Pada saat saya menyerahkan amplop berisi uang itu, si anak yang di hari sebelumnya diperlakukan seolah tidak berdaya, sangat rapuh, dan sangat dijaga, langsung diturunkan begitu saja dari gendongan. Sementara itu si ibu berjalan (setengah) berlari ke dalam rumahnya untuk membuka amplop dengan ditemani dua orang tetangganya. Sedangkan saya, ditinggalkan begitu saja dengan si kecil yang rebah tidak berdaya.

Setengah jam berlalu, si ibu tidak kunjung keluar, yang terdengar justru seruan-seruan kegirangan. Entah apa yang dia katakan, saya tidak mau tahu karena saya tidak mau lebih sakit hati lagi. Pacarku yang saat itu menemaniku pun langsung mengajakku pulang karena dia tidak ingin aku melihat kenyataan yang lebih pahit lagi ketika ayah si kecil pulang dengan ekspresi wajah kegirangan dan melewati aku juga pacarku begitu saja.

Kuingat dengan jelas, tidak sekalipun ucapan terima kasih terlontar dari bibir mereka selain tatapan tidak berdaya si kecil yang diturunkan begitu saja dari gendongan. Sejak saat itu, aku bertekad untuk tidak mudah termakan “kisah pilu” begitu saja. Tetap harus riset sekalipun kecil-kecilan untuk memutuskan menulis hal-hal apapun yang berbau kepentingan.

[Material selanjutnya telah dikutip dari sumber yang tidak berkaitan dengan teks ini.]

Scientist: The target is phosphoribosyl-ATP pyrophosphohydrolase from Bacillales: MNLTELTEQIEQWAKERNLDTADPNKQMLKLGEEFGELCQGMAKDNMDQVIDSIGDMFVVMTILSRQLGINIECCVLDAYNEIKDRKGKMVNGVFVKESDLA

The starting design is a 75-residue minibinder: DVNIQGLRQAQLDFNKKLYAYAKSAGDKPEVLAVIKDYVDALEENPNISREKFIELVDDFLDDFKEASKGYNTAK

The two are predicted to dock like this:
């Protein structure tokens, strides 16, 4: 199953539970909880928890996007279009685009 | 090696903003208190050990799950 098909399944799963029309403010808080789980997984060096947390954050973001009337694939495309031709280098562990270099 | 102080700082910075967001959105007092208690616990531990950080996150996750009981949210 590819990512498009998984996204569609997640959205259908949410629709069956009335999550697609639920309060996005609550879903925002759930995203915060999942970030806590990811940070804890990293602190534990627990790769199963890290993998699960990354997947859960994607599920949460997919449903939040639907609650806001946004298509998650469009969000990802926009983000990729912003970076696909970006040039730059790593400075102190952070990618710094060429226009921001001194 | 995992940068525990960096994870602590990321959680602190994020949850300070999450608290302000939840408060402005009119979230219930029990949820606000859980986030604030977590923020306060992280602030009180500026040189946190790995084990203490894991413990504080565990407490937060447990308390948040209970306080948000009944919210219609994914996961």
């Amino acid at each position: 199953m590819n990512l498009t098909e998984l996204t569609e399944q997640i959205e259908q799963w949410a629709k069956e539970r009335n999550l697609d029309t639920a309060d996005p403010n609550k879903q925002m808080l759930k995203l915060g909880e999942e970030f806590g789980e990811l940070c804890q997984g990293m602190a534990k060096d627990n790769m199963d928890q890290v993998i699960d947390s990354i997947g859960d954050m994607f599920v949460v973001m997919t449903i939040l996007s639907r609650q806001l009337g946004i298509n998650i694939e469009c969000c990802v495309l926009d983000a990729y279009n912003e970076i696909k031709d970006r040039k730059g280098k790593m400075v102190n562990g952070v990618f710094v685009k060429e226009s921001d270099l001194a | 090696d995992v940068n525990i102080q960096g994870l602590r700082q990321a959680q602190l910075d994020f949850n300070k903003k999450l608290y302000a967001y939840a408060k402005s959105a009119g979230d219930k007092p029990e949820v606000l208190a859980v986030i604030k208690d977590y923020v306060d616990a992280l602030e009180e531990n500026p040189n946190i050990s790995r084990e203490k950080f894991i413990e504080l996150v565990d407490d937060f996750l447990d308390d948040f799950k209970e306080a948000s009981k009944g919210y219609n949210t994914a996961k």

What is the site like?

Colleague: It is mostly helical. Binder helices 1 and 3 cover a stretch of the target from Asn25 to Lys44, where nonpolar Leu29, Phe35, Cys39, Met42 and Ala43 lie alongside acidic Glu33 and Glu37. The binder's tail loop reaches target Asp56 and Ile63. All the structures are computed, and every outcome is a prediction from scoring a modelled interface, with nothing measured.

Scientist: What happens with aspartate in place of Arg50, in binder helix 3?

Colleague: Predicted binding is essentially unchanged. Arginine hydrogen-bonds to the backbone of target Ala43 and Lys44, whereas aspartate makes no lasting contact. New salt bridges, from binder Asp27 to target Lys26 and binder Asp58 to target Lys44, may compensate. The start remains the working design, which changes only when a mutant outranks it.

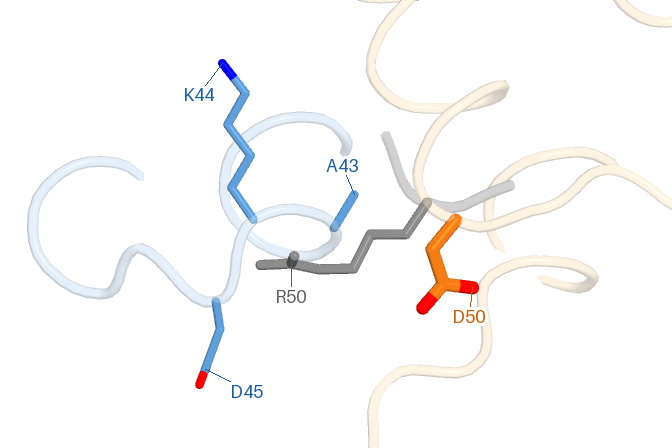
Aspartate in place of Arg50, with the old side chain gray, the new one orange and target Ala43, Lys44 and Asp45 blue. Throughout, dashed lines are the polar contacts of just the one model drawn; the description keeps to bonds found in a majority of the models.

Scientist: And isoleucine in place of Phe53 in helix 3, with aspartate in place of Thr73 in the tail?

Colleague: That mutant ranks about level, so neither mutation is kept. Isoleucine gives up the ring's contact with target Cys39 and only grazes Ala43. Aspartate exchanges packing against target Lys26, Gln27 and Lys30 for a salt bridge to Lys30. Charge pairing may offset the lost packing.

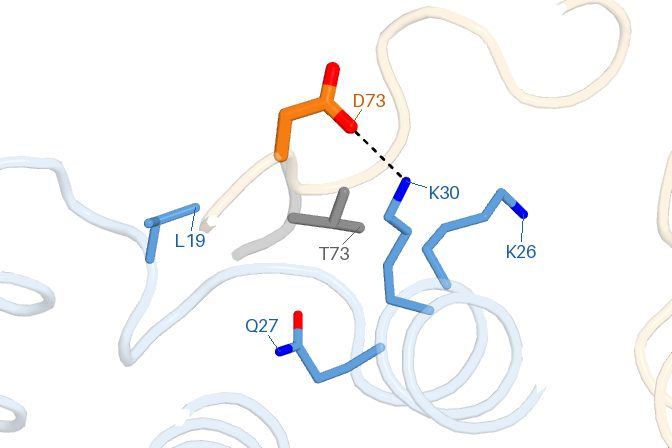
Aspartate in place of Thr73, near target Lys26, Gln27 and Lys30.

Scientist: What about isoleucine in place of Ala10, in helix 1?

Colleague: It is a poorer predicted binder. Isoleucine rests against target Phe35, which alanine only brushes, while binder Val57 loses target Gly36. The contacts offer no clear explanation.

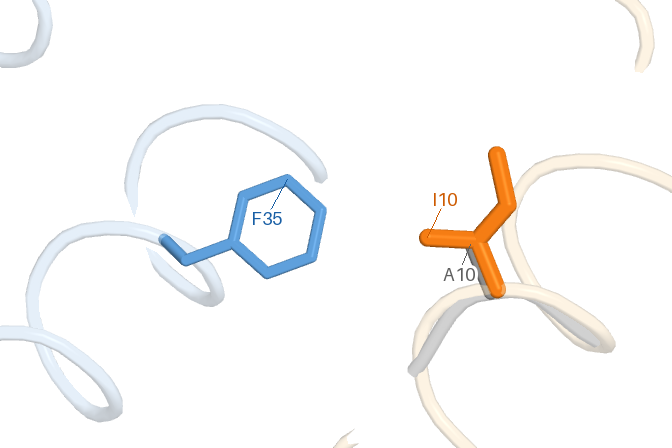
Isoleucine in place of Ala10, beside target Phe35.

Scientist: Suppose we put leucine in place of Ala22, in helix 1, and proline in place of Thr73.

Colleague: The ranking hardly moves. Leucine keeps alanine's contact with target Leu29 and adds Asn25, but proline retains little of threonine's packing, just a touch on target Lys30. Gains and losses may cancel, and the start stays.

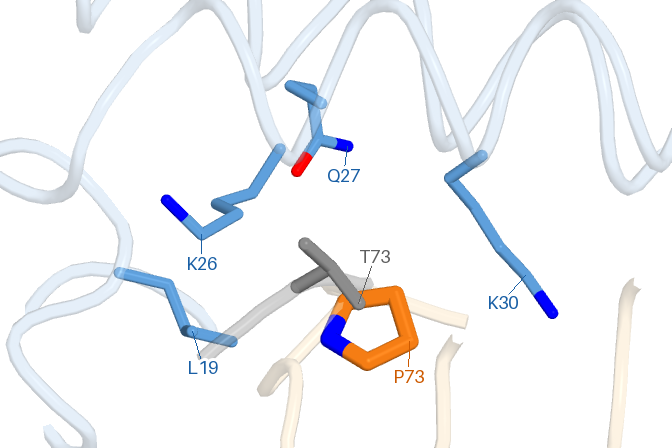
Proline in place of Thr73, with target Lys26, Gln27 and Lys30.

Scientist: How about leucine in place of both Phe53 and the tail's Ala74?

Hanya saja, mediaku saat itu seperti tidak mengijinkan aku bertahan dengan tekadku. Seakan tidak ada ruang untuk orang “sok” idealis sepertiku. Tidak ada rasa nyaman lagi di kantorku. Hanya beberapa hari setelahnya aku resign.

Dan syukurlah, media yang “menangkapku” sekarang justru mengharuskan aku untuk mencari tahu story di balik berita sebelum menulisnya. Jangan sampai aku menjadi alat dari pihak-pihak pemilik kepentingan. Kejujuran dan prinsip keberimbangan menjadi kata kunci dari berita yang cukup kubuat satu saja setiap hari. Fokus dan terarah. Itu nilai lebih dari tidak adanya tuntutan kuantitas yang berlebihan.